##### Data excerpts #####

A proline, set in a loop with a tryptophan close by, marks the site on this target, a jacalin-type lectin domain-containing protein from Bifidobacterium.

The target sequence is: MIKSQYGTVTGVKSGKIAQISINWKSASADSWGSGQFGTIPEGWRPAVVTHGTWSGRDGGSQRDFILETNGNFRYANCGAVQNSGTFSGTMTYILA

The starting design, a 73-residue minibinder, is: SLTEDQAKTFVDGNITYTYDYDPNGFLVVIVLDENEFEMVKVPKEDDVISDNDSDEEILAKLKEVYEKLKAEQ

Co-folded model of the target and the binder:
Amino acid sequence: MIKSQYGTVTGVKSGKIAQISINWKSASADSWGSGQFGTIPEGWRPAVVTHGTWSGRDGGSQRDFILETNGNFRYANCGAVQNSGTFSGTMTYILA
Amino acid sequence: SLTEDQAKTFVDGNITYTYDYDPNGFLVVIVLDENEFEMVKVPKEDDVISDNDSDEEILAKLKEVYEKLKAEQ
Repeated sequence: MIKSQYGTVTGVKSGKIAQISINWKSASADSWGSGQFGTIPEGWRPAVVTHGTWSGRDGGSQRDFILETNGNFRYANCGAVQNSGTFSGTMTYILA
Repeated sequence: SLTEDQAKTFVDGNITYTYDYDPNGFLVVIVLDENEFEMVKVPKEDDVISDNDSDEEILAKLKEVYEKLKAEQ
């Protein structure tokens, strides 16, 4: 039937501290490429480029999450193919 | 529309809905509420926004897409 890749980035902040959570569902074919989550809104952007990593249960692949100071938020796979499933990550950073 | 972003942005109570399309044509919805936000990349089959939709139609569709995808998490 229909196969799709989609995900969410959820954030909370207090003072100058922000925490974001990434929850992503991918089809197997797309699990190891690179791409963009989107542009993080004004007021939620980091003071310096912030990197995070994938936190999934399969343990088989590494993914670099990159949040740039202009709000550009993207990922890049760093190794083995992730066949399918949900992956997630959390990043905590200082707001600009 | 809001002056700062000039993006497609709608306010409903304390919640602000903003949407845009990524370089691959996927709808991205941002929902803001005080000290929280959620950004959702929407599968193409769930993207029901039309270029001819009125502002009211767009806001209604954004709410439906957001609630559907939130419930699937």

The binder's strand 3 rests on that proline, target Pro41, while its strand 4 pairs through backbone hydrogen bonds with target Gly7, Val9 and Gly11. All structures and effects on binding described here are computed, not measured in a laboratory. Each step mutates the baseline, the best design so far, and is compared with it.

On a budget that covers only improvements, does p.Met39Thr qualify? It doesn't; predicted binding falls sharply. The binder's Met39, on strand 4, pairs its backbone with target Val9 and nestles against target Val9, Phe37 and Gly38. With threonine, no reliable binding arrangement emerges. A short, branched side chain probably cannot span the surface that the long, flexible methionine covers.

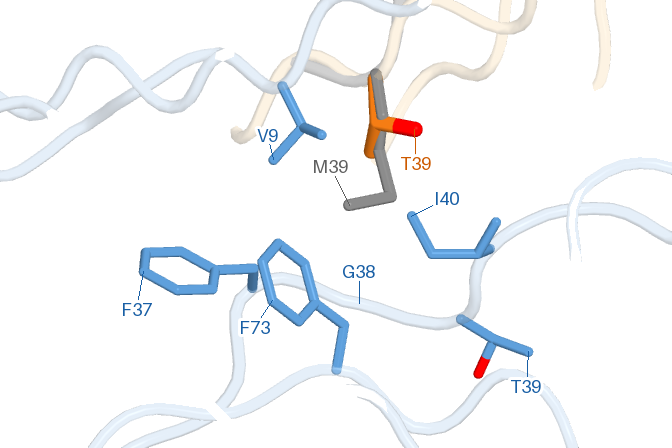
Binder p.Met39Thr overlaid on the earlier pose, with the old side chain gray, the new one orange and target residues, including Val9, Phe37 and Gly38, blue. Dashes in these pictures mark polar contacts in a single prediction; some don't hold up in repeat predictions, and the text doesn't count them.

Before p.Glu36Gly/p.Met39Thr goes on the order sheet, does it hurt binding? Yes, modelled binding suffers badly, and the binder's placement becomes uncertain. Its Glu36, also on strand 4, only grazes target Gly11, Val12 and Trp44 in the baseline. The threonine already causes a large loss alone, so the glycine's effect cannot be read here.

#####
##### Data excerpts #####

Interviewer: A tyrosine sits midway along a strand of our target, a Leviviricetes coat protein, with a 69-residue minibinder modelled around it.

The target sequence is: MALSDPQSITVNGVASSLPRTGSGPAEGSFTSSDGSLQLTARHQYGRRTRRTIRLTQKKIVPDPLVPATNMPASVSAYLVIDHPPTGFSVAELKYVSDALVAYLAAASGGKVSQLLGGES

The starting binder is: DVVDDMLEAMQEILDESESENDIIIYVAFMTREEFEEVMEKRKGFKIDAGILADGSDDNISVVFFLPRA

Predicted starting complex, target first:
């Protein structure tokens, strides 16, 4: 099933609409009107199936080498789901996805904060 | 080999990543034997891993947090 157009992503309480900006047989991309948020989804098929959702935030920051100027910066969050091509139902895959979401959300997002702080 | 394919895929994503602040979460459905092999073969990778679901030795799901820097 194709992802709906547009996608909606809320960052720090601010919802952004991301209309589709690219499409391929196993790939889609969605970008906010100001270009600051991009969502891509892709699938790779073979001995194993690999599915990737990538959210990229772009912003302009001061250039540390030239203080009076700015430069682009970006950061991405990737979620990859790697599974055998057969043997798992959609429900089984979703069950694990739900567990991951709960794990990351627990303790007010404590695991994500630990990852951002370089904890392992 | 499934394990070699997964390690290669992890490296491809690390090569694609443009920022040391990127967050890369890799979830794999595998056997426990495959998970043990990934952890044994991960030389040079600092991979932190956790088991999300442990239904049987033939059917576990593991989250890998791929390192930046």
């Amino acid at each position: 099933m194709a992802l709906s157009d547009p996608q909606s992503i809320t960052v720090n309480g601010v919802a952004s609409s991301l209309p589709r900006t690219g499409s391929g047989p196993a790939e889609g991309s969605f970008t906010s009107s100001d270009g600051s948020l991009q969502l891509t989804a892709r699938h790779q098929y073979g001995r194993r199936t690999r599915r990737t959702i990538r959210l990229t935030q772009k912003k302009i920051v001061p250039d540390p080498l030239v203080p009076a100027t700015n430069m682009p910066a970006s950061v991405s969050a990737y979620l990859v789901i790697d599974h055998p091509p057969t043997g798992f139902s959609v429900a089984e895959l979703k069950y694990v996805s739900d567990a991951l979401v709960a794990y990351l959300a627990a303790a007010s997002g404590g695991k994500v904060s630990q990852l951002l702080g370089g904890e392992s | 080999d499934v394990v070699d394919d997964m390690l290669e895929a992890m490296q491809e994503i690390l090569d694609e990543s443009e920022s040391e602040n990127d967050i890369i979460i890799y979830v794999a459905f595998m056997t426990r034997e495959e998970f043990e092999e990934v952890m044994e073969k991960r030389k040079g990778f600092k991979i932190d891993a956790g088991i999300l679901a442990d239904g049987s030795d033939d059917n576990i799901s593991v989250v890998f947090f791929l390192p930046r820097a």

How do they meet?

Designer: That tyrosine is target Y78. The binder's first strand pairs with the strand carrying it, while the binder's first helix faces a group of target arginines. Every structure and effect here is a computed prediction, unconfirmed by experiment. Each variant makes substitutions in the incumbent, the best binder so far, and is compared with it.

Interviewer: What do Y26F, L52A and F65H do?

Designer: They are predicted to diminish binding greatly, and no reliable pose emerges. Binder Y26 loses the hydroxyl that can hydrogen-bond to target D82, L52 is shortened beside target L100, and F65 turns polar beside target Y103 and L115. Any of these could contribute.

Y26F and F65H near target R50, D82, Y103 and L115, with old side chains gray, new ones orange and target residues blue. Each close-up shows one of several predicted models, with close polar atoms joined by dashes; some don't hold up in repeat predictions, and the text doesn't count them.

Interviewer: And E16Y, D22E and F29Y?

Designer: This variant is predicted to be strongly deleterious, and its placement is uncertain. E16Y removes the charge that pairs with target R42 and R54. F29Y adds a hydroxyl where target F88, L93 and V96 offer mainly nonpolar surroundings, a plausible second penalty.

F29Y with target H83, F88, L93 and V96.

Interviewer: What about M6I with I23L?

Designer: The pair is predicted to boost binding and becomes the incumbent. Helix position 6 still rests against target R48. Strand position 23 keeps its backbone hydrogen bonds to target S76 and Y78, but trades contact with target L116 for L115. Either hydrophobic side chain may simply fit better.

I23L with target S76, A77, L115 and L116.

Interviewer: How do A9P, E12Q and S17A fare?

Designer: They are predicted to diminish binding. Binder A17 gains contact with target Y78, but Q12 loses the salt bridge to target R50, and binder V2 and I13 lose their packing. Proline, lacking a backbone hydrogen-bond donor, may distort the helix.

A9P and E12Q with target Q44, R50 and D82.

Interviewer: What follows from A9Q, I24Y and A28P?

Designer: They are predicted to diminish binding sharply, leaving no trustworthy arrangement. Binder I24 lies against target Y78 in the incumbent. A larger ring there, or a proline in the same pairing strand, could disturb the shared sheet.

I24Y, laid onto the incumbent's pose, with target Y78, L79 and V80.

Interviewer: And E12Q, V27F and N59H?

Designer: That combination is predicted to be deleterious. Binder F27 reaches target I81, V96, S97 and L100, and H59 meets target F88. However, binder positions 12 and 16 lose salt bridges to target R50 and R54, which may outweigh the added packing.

#####
##### Data excerpts #####

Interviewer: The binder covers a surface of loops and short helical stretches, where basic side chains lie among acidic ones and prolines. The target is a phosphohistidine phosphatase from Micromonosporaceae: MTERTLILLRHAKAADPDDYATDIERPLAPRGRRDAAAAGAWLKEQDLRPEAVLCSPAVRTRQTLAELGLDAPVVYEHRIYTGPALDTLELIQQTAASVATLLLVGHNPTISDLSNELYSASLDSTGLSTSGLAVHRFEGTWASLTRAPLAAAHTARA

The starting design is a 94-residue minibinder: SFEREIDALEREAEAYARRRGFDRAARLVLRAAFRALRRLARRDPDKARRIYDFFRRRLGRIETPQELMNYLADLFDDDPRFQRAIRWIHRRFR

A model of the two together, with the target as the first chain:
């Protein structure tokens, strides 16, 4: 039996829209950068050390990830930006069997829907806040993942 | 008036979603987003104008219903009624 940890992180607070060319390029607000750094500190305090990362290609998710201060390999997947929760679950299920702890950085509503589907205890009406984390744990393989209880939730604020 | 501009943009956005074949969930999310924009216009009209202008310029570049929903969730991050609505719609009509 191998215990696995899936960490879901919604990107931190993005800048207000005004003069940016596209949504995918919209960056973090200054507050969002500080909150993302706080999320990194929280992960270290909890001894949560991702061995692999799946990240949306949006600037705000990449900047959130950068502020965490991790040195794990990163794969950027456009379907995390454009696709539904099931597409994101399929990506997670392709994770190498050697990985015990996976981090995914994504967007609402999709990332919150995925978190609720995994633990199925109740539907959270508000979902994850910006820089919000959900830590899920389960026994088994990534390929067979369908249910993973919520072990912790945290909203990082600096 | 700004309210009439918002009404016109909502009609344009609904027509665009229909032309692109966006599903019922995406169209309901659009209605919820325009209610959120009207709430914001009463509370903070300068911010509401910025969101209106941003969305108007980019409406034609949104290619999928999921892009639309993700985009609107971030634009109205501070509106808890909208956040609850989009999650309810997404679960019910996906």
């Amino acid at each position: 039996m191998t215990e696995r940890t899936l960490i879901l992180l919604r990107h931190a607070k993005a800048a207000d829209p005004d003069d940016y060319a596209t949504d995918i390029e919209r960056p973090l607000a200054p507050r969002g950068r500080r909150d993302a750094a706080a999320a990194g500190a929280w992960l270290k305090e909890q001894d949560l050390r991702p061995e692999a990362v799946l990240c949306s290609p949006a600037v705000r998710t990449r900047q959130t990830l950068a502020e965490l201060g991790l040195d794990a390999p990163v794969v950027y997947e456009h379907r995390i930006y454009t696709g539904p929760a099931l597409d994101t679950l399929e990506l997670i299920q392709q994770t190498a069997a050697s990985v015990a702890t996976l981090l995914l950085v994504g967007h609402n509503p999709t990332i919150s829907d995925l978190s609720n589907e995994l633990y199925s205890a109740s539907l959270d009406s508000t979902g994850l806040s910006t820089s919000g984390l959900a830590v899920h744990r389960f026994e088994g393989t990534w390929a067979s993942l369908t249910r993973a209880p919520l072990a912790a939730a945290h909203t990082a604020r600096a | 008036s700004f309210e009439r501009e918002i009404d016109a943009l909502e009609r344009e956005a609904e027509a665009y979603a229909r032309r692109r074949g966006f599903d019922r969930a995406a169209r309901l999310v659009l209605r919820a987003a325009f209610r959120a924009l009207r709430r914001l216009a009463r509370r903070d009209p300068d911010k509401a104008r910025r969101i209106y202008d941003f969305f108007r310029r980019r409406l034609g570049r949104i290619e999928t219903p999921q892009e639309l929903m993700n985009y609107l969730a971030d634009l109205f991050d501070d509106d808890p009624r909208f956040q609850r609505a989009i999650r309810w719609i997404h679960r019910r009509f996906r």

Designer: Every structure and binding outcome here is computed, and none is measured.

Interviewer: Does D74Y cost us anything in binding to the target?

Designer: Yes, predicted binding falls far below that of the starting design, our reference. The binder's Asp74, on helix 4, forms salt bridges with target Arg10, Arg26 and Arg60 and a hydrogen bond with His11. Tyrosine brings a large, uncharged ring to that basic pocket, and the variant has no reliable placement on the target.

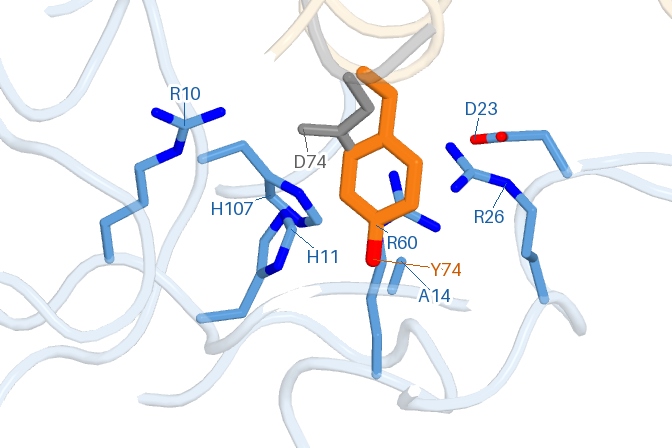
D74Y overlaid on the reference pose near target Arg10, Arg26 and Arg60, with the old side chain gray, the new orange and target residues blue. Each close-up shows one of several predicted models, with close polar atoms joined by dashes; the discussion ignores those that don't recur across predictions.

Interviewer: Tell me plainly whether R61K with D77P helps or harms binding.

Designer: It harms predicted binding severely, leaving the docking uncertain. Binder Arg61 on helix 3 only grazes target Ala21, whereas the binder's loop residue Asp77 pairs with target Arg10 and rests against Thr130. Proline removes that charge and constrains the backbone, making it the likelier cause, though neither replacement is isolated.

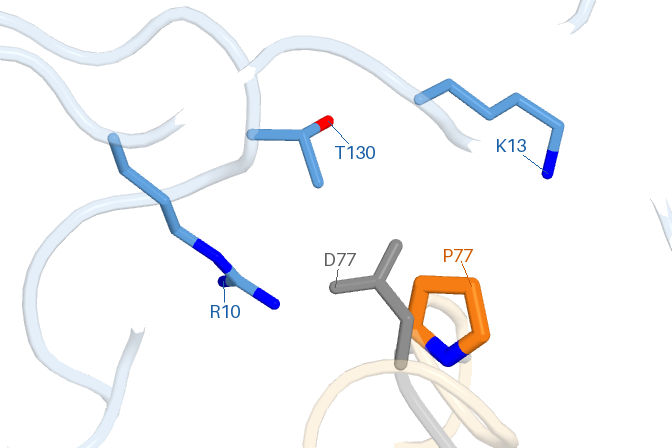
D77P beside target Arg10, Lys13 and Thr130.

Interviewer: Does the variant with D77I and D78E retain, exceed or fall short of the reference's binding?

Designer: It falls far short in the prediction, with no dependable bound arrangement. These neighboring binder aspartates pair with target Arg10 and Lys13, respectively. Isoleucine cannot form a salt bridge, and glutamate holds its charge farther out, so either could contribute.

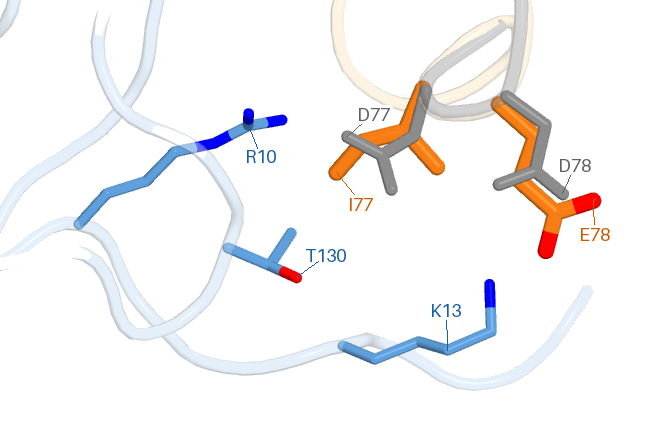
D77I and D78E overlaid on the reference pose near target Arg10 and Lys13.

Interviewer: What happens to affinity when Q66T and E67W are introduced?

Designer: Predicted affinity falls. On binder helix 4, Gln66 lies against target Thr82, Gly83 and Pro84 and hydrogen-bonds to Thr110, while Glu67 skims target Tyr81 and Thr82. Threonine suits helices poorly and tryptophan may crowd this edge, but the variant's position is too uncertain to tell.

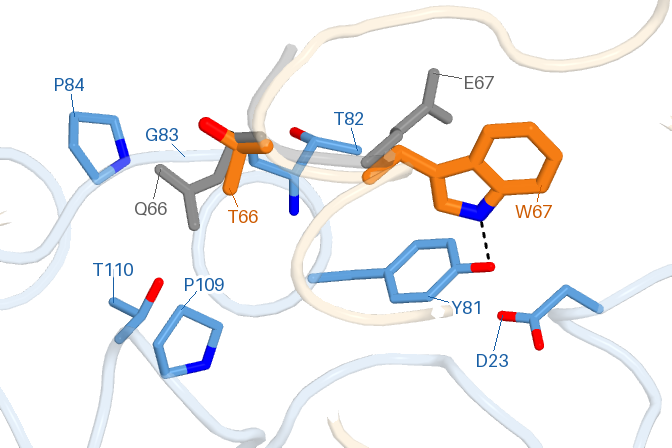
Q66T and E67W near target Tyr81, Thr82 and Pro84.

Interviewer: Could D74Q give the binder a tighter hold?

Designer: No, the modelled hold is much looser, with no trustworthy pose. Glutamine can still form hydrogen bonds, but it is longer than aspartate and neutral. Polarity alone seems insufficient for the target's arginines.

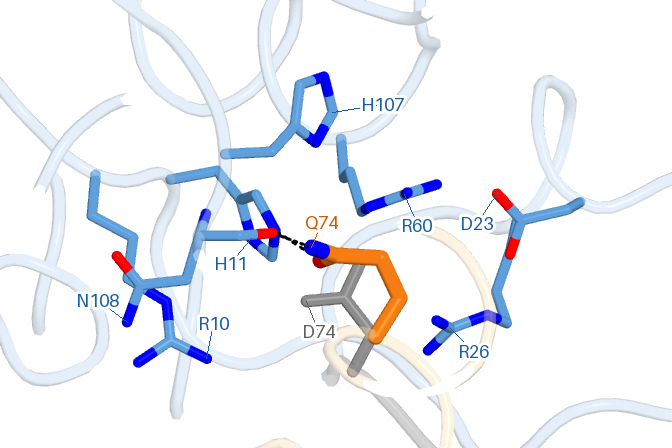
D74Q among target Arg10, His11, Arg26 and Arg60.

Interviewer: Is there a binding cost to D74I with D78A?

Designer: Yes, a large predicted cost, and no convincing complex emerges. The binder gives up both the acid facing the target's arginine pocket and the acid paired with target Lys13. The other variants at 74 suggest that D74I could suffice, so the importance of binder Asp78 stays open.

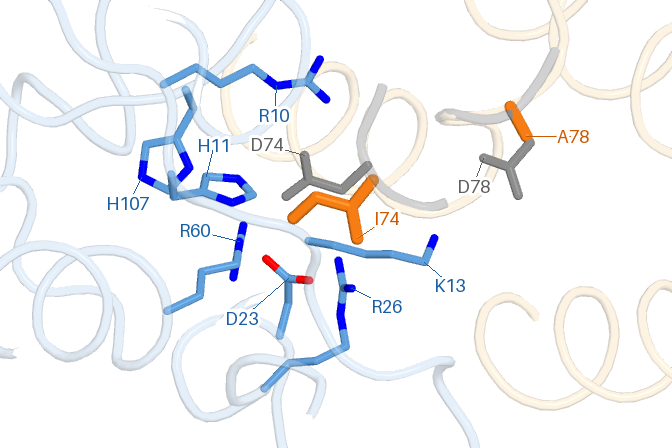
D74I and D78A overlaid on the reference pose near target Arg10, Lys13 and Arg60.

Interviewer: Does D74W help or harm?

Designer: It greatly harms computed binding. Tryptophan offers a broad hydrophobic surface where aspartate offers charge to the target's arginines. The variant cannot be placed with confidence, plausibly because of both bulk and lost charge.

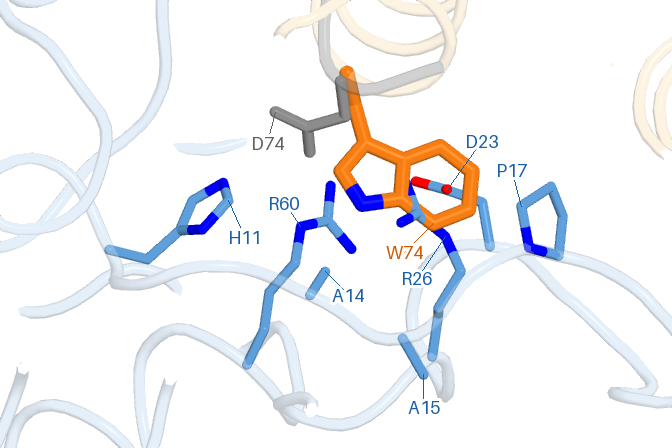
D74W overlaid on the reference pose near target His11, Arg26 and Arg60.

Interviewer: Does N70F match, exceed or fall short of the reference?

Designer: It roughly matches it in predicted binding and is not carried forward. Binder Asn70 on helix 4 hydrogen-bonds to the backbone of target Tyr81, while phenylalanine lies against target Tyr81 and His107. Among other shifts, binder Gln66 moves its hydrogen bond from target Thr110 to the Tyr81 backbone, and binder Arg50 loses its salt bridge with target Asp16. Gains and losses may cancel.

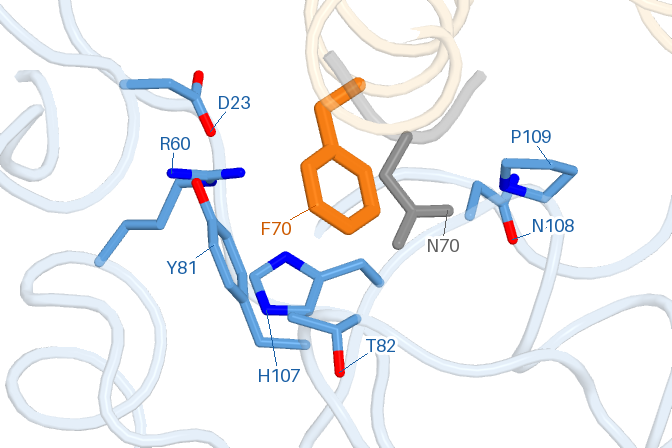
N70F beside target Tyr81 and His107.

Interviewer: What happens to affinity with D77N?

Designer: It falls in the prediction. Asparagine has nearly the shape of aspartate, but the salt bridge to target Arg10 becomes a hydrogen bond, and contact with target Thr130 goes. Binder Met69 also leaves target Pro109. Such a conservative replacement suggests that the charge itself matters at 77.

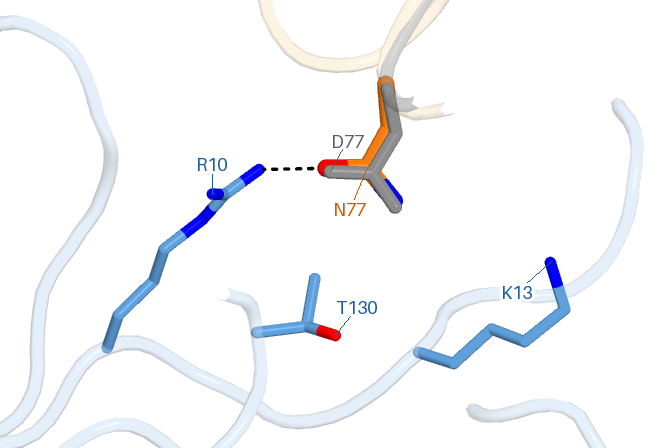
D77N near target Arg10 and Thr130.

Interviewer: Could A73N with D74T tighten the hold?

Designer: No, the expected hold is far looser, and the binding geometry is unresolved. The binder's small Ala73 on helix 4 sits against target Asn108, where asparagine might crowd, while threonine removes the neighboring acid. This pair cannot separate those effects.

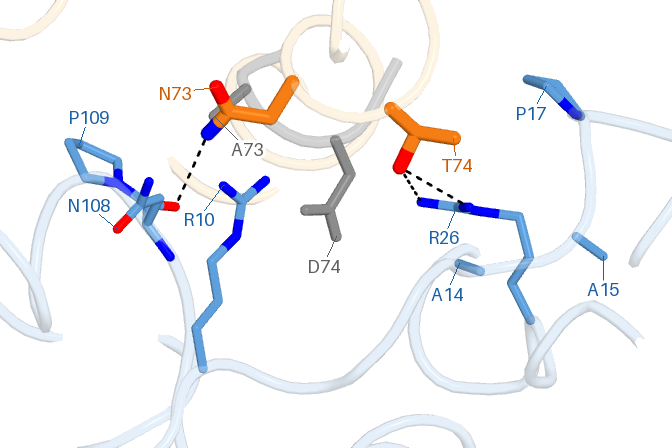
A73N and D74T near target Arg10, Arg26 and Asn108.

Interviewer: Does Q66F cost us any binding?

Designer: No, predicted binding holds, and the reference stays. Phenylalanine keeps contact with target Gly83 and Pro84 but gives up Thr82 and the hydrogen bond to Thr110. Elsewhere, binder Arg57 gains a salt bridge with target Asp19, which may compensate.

#####

(Exercise) Search the data above for "affinity" and copy every line where it turns up.

(Result of this task)
Interviewer: What happens to affinity when Q66T and E67W are introduced?
Designer: Predicted affinity falls. On binder helix 4, Gln66 lies against target Thr82, Gly83 and Pro84 and hydrogen-bonds to Thr110, while Glu67 skims target Tyr81 and Thr82. Threonine suits helices poorly and tryptophan may crowd this edge, but the variant's position is too uncertain to tell.
Interviewer: What happens to affinity with D77N?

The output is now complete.